Abstract. Bacteria and archaea with a wide variety of metabolisms are found in huge numbers in soil and are engaged in both intra- and inter-specific interactions. The exchange and transformation of resources within the metabolic networks formed by microbes are affected by the heterogeneity of soil, as well as by the diversity and abundance of microorganisms. Therefore, depending on environmental conditions and the relative abundance of species and resources present, not all theoretically possible interactions are likely to be realized in practice. Most studies that aim to reconstruct metabolic networks in soil do not account for the potential spatial separation between organisms, caused by the heterogeneous physical structure of the soil environment, and thus only represent some kind of "average network" that may not reflect reality. Here, we further developed a simple geometric model to study how bacterial spatial distributions can alter the functioning of metabolic networks and the emerging behaviours that can arise from them. We show that the spatial distribution of bacteria impacts the transformation of resources depending on the distance to which cells can alter their environment, and that it can lead to behaviours that blur the line between cooperation and competition between bacterial species when both interact with a third partner species. We found that when bacterial density is low, have short interaction ranges and are distributed independently of one another, the use of available resources is less efficient and more variable.
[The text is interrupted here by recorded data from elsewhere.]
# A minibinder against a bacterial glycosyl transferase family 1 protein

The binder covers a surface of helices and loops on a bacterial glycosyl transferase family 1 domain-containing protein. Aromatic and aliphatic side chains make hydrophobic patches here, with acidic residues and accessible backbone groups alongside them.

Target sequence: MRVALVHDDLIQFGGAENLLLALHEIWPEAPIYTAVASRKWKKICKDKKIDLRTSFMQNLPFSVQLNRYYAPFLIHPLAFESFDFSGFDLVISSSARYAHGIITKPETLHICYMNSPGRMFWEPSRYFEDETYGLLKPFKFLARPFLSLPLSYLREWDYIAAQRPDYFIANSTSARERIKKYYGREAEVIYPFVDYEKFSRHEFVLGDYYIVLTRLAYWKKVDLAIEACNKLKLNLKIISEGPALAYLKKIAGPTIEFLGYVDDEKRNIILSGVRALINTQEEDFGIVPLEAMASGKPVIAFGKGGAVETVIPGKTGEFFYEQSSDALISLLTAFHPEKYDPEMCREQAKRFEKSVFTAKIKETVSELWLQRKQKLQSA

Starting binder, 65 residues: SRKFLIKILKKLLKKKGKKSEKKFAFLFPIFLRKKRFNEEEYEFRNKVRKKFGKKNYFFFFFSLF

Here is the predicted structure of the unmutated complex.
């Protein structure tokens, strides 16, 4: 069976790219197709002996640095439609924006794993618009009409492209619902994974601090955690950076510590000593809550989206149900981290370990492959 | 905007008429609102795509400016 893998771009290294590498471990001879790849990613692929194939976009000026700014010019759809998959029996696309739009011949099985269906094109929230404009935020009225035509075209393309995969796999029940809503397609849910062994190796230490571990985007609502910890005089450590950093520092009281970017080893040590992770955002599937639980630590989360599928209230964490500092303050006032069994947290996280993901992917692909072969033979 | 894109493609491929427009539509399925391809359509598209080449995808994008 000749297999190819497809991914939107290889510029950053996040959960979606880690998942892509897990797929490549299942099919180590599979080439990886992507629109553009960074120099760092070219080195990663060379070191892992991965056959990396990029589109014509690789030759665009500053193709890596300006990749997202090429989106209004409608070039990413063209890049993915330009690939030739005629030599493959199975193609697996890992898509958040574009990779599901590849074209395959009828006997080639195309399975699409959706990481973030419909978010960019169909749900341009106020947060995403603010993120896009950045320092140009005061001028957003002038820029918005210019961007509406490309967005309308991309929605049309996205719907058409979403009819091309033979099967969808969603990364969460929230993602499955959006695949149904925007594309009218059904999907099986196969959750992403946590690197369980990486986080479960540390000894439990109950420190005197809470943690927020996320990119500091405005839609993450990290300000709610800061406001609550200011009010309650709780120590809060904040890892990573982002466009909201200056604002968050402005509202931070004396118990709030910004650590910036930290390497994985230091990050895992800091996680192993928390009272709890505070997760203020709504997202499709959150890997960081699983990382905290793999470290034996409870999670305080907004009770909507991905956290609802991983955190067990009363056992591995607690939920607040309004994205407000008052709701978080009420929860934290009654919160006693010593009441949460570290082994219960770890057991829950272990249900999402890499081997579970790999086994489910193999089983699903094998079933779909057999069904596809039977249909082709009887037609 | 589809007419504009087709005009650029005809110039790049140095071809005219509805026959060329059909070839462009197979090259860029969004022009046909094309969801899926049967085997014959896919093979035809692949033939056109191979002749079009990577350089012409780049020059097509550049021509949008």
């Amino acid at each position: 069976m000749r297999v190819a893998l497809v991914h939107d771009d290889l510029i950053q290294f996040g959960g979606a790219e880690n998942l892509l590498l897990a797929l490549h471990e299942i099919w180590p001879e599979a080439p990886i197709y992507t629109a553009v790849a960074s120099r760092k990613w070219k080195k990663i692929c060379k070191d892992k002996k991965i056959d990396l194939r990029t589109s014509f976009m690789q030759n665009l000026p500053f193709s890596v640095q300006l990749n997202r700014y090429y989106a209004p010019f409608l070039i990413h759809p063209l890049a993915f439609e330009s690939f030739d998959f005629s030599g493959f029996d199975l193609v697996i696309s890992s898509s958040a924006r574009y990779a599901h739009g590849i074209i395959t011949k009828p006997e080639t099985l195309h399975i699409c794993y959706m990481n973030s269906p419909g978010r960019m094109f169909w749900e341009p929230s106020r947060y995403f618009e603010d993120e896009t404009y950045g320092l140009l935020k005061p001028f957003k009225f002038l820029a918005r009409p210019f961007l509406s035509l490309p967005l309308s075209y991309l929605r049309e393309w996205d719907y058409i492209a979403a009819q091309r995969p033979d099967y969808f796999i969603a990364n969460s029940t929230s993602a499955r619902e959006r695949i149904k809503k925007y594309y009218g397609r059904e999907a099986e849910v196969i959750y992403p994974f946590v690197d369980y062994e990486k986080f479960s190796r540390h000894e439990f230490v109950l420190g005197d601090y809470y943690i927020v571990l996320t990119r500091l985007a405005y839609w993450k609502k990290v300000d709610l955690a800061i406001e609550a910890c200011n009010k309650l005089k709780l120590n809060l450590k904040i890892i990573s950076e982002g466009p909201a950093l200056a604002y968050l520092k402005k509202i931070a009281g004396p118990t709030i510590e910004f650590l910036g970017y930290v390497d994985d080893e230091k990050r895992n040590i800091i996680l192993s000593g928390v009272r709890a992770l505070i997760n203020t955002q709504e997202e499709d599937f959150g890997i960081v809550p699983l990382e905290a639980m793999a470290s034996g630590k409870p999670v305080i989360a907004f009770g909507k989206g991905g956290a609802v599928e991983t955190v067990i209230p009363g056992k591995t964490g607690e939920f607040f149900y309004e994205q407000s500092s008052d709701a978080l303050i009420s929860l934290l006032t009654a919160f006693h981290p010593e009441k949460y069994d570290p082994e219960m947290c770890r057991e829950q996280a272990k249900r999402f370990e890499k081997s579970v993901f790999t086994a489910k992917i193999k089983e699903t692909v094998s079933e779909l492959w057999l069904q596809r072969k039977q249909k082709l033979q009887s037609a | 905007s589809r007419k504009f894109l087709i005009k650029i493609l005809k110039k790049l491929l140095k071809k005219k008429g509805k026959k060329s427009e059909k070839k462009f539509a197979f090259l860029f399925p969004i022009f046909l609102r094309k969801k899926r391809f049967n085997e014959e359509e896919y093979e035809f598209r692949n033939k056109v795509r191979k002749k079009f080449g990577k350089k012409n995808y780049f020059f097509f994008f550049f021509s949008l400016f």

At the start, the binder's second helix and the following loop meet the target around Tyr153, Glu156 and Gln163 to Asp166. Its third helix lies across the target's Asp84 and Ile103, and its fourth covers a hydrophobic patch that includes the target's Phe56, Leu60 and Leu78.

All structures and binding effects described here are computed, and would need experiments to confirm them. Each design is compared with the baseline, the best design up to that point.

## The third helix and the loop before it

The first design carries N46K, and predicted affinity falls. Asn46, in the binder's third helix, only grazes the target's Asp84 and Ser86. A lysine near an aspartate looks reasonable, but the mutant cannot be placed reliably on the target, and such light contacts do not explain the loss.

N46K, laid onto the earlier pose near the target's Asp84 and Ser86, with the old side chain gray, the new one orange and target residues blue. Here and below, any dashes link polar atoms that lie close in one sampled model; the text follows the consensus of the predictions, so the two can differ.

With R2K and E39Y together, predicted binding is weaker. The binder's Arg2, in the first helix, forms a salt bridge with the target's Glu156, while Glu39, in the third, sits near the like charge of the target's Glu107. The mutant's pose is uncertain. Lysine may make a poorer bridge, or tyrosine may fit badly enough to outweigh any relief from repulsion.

On the other hand, when population densities are high and interactions occur over longer distances, more complex interactions emerge. For example, apparent competitors can enter into mutualistic interactions merely due to their spatial configuration around a common partner. Overall, we show that the spatial distribution of organisms may be an important regulatory factor of the functioning of microbial communities and may determine the rates at which resources are transformed in soils.